A joyful tuning, liquid "treasure" is also this fragrance.
But not only the fine flowers make "Chamade Homme" so unmistakable, the whole combination plays an equally important role. Beginning with an irresistibly fresh, powdery citrus note, peppered with some pepper, it skilfully introduces the "theme" of the fragrance. All the spring flowers are eagerly awaiting their appearance. Slowly they dare to go ahead, only to take over the direction fresh and cheeky. And they'll keep it for a while.

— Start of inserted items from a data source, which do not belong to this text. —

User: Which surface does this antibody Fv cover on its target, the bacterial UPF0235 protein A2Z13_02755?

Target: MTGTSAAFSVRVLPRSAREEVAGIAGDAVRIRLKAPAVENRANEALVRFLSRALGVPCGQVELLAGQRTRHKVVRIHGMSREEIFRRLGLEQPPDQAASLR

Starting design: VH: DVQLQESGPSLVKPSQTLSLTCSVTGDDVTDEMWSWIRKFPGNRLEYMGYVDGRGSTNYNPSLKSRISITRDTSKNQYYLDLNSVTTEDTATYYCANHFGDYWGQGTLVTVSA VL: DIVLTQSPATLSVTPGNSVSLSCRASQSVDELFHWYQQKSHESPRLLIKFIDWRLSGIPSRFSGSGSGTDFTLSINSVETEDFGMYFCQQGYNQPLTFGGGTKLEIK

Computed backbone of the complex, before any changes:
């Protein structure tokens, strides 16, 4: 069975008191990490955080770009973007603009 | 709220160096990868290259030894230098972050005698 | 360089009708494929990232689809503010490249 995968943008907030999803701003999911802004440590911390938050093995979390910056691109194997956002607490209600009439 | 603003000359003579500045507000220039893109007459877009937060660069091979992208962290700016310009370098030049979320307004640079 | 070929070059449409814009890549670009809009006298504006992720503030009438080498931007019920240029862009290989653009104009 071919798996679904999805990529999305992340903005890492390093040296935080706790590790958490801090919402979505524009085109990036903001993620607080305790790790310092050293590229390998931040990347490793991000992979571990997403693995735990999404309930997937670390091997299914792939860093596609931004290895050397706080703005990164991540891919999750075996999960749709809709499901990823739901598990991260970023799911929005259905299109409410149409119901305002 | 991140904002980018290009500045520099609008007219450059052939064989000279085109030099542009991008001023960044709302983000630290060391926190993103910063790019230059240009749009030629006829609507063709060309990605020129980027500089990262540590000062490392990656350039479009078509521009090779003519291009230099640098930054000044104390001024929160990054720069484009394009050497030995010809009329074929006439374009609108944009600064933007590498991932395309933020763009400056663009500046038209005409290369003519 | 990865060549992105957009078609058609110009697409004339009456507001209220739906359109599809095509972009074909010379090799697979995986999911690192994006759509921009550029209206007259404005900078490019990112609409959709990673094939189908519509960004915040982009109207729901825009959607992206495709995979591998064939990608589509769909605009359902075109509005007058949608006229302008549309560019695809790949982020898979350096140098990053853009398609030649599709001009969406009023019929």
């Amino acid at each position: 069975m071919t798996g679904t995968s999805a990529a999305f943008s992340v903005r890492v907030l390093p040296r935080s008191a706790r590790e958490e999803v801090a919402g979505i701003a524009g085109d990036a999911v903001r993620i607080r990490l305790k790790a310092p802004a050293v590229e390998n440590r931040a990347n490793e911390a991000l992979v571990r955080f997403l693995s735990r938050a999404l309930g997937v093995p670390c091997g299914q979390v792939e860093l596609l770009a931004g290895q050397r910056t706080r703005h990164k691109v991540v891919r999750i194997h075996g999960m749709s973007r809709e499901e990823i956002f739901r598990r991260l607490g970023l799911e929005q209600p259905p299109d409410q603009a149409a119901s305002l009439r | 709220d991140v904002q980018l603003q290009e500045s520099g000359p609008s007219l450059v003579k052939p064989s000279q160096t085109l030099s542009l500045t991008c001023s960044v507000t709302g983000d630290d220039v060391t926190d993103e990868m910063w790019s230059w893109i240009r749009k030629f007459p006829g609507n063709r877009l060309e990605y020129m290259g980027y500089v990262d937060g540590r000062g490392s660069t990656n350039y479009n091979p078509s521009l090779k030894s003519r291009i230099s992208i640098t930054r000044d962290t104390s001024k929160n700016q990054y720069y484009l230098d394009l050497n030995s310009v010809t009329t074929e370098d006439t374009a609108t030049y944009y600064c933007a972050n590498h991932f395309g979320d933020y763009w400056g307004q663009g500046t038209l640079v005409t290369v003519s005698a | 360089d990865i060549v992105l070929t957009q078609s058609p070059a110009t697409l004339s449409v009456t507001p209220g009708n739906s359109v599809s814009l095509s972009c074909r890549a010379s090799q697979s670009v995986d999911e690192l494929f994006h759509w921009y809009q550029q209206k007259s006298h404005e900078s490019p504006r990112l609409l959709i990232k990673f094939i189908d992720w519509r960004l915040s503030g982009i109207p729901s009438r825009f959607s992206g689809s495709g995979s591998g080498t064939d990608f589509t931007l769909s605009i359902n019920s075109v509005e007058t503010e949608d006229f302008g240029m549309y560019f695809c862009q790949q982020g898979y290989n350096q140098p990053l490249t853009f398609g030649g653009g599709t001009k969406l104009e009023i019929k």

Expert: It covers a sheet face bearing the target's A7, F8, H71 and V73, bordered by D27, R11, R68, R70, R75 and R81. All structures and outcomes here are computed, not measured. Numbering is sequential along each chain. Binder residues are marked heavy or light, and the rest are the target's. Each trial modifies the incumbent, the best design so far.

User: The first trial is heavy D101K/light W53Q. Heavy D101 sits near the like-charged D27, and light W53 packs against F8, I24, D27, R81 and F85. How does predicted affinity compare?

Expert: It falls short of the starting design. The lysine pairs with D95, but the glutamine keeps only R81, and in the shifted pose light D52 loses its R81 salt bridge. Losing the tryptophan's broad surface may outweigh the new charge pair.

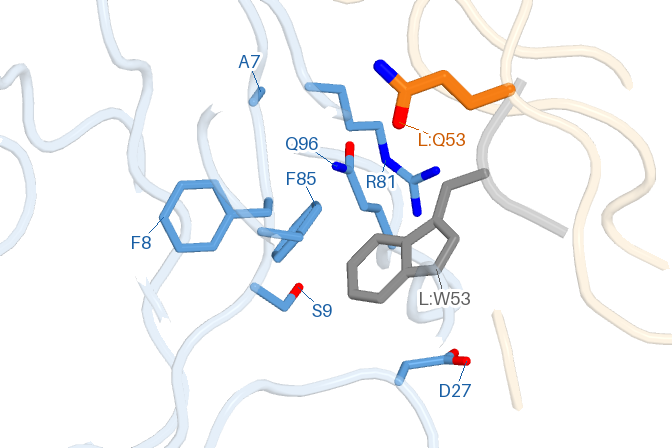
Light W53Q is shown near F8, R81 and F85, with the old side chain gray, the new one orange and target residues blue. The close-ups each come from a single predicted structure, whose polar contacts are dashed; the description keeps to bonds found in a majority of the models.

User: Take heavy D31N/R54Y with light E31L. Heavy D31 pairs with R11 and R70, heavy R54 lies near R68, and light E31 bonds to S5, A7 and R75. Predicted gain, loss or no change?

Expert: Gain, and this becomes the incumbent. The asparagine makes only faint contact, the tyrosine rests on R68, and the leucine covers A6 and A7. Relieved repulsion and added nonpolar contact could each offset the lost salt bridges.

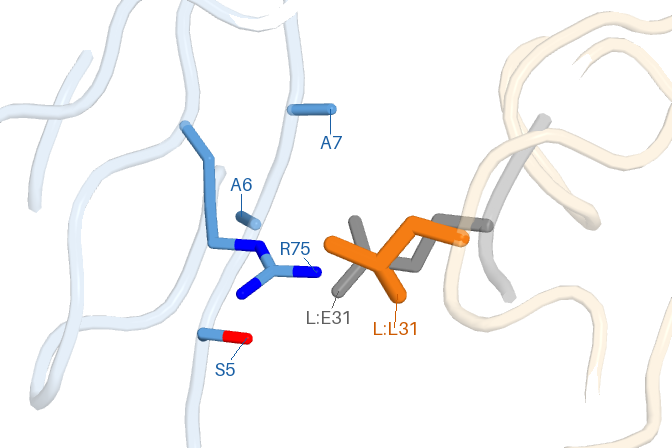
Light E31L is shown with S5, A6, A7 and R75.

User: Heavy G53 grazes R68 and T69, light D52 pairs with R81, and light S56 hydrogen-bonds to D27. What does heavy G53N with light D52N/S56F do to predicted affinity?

Wouldn't be there the woods and the fine "Erdigkeit", that don't want to be content with its small Nebenrolle in the 2. act. Although they do not displace the "cheeky three", they become more and more important and are almost on a par with them in the third act. And thus create a harmonious complement.
Still fresh, still blossom spring, but more and more moved to light forest. And still a "delicacy" for bumblebees. Full spring in the greening forest...
0 Comments

Statements

3 short views on the fragrance
KimJongKimJong 3 years ago
8
Bottle
6
Sillage
7
Longevity
9.5
Scent
Chamade would have been a rough sketch to create Arsene Lupin Dandy. The maestro's artistic spirit has already shone brightly at this stage.
0 Comments
BertolucciKBertolucciK 4 years ago
8
Bottle
7
Sillage
8
Longevity
8.5
Scent
It's undoubtedly Guerlain. Elegant and powdery (violet). In the opening, bergamot with pepper. Then, a floral scent with vetiver and woods.
0 Comments
ApiciusApicius 9 years ago
5
Bottle
5
Sillage
7.5
Longevity
10
Scent
Guerlain at its best! My all-time favorite and most worn fragrance.